Friday, September 4, 2015

Jan Guillou loans are morally troubling – Expressen

Jens Liljestrand explains the problems with the literary loans in Jan Guillou “Blue Star”.

How much can a writer take from someone else’s non-fiction book before the loan becomes a theft ? The issue arose in 2012, when the Uppsala City Theatre put up the play “The Prince” of Jan Stenbeck , largely based on the Per Andersson biography from 2000 without asking for permission.

Now is the Jan Guillou turn. He came under fire after his last book, “Not wanting to see,” have been accused of giving a false picture of the state of knowledge in Sweden about the Holocaust before May 1945. The “Blue Star”, he tries to take revenge by letting Johannesson, eldest daughter of the patriarch Lauritz Lauritzon, involved as a spy and save the Norwegian Jews.

In the middle of novel she gets in contact with the Swedish intelligence service headquarters C- the Agency and the network of women communicators who goes by the name of “Secretarial Club”. It is in the portrayal of this story that Jan Guillou has laid hands on the Jan Bergman book from last year and simply grafted on to their own. From C-agency, gallery of characters and environments (restaurants Burnt plot, Cecil and “Gangster-Norma”) to the small but credible details, as they often poor women painted with strong tea on their legs to make it look like the bar silk stockings on their spy hunts through Stockholm’s nightlife. Shebang. Often it is not even the names changed.
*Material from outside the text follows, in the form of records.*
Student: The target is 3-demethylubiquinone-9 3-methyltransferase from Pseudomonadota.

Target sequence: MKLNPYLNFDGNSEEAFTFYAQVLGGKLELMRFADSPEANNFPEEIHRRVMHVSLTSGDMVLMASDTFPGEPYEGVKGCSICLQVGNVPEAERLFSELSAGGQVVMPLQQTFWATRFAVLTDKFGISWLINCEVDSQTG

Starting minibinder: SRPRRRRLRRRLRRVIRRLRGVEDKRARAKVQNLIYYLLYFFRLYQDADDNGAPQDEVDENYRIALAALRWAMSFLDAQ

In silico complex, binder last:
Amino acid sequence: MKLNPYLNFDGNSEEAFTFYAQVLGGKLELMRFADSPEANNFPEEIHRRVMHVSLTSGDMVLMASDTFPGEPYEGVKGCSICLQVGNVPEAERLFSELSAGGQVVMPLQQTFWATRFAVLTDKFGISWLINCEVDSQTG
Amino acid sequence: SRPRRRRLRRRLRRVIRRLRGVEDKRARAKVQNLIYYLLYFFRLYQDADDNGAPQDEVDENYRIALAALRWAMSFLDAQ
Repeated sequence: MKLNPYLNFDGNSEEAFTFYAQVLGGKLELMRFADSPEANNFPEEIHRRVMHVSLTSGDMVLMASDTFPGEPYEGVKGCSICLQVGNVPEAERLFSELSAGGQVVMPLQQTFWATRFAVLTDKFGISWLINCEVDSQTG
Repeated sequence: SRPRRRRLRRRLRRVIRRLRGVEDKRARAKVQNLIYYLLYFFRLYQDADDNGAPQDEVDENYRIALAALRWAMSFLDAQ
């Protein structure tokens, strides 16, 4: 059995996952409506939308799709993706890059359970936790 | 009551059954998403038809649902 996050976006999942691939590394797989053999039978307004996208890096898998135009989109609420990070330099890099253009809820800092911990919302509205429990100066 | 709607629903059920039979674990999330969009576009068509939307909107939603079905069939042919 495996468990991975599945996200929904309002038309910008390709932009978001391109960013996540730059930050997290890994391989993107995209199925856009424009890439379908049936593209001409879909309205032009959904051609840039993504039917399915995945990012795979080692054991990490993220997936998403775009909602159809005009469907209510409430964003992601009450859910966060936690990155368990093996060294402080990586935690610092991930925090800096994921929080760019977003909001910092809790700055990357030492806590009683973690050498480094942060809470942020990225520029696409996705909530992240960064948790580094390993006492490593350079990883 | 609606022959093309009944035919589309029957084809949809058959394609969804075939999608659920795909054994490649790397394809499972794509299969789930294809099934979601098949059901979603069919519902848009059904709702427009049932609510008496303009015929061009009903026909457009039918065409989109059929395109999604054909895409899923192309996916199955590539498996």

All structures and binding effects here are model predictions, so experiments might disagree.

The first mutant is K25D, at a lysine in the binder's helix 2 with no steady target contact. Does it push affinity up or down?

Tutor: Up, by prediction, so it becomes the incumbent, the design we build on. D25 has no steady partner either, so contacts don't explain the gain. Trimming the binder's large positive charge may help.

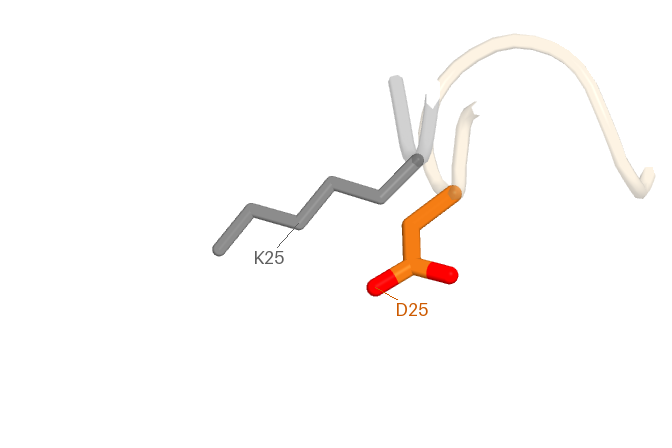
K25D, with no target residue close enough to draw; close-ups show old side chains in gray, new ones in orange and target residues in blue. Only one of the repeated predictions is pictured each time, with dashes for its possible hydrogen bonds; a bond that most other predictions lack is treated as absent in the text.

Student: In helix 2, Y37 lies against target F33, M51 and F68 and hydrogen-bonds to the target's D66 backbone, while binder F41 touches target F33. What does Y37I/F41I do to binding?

I can not see that any of this would be impermissible in the legal sense. Documentary persons are not copyrighted, and Guillou himself has carefully defused the bomb by in his afterword explicitly admit that he has “everything” from Bergman’s book. But morally troublesome is that anyway, not least because “Secretarial Club” was released as recently as last year (it came in paperback this spring) and is written with a literary language. Guillou can thus hardly be said to be alive made a strident non-fiction – on the contrary, he has borrowed from another spy thriller to give material for “Blue Star”.

Really horrible becomes in a central region, where Bergman’s restrained portrayal of how some women are subjected to an obnoxious gang of Nazi officers on Valhallavägen in Jan Guillou’s bottling becomes an intrusive depicted sexualsadistisk orgy on Karlavägen. Where one of the raped women, fortunately, happen to pick up part of the officers’ conversations, information confirming rumors of an ongoing extermination of the Jews. So, it becomes (authentic) assault in Jan Guillou’s typewriter a meaningful sacrifice in the struggle against evil.

Now hailed Guillou for a “feminist” book that highlights the “unknown perspective”. While Jan Bergman is standing there with his deeply painful family history, its more than 30 years of work and the memory of the women he wanted to give dignity and redress.